Birthright citizenship stems from a contested interpretation of the 14th Amendment, which is intended to ensure that all children born in the United States gain and maintain the full rights of U.S. citizenship. Such children receive a birth certificate, a Social Security number, a passport, and access to education services. Australia’s birthright citizenship law requires a child to remain in-country for a decade to secure citizenship. In the U.S., by contrast, surrogate-born children need only be born here, even if they’ll spend much of their lives in their parents’ country of origin.

Having a child with an American surrogate has another benefit: It allows wealthy Chinese nationals to craft a boutique “baby-making” experience.
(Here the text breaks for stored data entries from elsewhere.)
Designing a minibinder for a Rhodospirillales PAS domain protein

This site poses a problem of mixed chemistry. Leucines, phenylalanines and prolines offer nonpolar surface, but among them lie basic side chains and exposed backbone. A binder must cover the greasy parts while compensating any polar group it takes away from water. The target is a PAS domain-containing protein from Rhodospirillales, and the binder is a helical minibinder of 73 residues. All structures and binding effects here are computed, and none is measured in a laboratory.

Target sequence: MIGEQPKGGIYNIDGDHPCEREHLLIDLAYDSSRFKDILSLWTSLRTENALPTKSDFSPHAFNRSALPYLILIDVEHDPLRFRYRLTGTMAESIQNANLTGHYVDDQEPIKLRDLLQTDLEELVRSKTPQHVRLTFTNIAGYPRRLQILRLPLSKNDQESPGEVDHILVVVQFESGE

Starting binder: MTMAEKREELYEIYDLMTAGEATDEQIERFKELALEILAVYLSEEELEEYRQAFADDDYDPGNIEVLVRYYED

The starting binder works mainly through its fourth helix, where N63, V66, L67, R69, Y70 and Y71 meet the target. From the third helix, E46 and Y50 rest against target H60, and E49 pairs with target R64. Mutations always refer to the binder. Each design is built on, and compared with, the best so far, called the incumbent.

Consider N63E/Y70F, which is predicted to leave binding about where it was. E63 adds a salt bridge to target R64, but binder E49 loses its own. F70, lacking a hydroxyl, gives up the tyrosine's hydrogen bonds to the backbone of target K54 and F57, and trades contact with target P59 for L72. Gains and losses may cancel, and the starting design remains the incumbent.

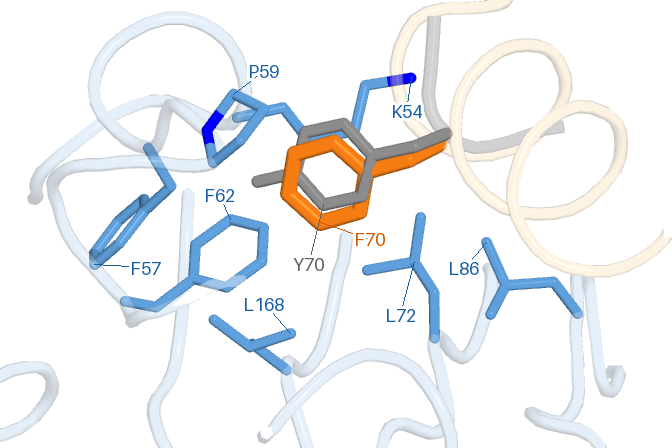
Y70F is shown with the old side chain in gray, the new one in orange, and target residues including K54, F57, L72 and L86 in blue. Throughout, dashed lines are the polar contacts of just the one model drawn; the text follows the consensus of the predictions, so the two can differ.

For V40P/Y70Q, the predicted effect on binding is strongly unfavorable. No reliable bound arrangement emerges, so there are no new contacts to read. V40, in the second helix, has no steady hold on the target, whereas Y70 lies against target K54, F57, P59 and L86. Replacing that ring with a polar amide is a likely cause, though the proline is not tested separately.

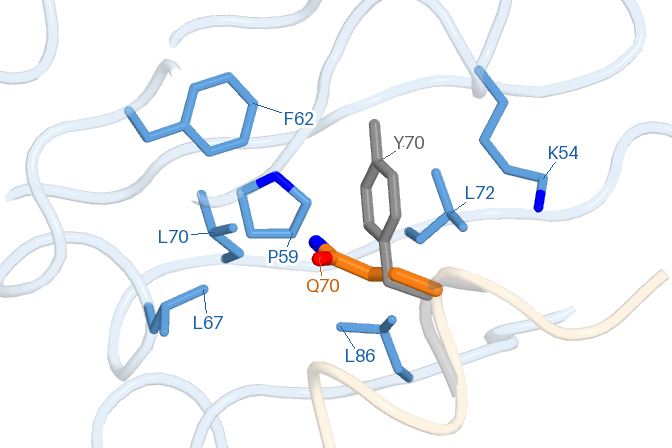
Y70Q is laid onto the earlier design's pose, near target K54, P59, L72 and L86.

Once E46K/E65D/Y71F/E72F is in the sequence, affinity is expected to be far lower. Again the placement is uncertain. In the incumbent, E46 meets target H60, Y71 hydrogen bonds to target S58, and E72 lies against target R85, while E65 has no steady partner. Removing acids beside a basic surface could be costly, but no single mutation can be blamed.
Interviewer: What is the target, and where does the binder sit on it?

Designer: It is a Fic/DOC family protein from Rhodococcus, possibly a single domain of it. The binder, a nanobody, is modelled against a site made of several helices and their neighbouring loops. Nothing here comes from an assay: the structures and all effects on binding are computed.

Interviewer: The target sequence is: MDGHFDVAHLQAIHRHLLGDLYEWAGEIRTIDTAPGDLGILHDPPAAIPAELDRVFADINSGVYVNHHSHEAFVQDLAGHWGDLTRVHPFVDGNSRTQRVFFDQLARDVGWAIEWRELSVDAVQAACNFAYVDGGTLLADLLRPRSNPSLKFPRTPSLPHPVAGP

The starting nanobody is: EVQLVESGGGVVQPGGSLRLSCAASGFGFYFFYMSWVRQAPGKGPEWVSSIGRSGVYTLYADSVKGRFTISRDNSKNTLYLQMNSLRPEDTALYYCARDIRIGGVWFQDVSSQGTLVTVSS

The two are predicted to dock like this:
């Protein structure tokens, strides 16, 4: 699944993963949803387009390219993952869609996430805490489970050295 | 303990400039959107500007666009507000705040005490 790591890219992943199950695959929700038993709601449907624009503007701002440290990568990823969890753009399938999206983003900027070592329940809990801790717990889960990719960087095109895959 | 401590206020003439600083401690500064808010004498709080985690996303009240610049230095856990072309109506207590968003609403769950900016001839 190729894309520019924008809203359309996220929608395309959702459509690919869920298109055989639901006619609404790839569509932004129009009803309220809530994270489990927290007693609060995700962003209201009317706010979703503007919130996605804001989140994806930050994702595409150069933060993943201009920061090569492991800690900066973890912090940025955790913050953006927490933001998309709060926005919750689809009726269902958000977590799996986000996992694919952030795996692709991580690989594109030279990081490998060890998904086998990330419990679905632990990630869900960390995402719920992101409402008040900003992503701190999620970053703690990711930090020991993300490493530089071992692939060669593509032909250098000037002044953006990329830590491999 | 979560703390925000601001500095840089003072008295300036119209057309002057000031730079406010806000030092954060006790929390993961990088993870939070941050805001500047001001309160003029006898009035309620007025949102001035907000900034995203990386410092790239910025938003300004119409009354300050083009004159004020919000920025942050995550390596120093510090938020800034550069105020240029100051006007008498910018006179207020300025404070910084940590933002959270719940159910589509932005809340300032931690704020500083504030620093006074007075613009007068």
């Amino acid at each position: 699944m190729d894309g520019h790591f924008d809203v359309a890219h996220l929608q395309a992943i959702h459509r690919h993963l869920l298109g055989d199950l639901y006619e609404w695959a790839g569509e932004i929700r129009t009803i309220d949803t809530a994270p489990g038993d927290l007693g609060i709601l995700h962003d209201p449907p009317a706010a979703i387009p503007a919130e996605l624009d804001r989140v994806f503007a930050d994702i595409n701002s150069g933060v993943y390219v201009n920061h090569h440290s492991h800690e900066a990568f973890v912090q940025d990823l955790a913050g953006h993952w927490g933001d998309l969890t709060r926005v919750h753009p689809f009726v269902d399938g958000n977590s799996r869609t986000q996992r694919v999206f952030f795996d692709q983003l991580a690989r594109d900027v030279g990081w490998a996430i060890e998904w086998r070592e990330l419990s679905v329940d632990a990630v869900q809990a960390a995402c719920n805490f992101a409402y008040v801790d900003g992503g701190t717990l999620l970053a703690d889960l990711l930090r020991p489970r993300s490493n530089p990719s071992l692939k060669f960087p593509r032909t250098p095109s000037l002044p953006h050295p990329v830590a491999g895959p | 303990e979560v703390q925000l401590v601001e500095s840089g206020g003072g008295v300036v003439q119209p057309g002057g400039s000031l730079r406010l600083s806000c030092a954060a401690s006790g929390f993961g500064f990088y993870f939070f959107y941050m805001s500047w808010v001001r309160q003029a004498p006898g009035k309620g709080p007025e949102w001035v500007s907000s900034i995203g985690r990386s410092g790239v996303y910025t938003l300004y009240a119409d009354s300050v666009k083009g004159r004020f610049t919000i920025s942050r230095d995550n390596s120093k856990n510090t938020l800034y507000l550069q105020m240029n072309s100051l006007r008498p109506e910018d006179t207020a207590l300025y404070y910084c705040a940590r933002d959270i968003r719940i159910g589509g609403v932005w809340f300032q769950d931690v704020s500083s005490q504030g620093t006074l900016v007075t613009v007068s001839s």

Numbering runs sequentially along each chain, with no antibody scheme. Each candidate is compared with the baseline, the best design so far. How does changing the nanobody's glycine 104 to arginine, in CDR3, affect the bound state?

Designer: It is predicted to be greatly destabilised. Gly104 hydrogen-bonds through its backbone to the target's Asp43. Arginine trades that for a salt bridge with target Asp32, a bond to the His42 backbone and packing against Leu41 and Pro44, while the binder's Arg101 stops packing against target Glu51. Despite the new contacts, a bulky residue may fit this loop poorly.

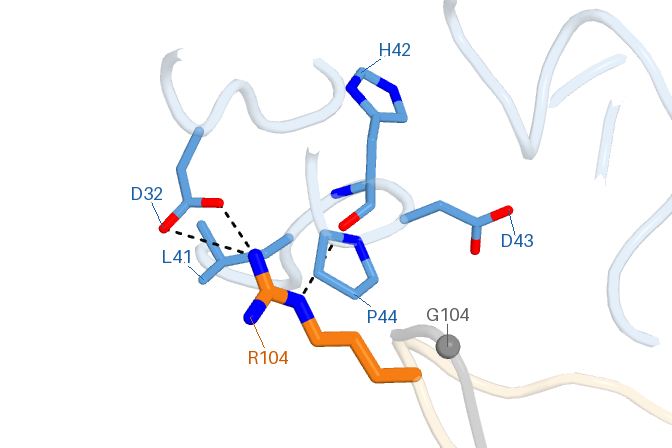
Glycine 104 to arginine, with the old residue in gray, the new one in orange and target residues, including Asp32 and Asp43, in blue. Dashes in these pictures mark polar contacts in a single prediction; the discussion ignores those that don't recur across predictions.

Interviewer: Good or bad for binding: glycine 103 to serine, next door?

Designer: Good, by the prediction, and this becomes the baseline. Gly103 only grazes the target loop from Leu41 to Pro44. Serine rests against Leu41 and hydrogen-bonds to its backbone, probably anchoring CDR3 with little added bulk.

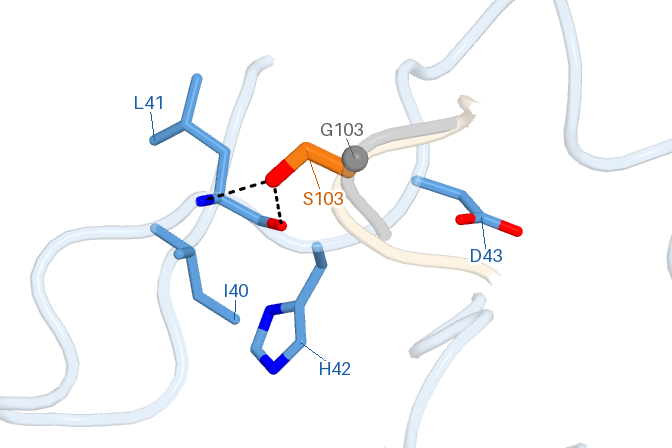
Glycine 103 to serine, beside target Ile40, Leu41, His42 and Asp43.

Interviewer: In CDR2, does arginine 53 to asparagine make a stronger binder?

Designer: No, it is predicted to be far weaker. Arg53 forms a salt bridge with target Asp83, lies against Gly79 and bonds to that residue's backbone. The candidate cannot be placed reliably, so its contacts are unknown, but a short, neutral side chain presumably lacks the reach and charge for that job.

As one Chinese man said in an interview with NPR, “As long as you know what you want and you have the money, having children in the U.S. will always bring advantages.”

The American “rent-a-womb” industry is the byproduct of reproductive technology that augments the success of surrogacy, permissive legal structures passed in 2013 that grant easy access to parenthood via surrogacy in California, and, of course, the lure of automatic citizenship.

This industry likely grew in earnest beginning in the 2010s. As a result, we have about eight years until we could see an increase in green card applications from such surrogate-born children turning 21.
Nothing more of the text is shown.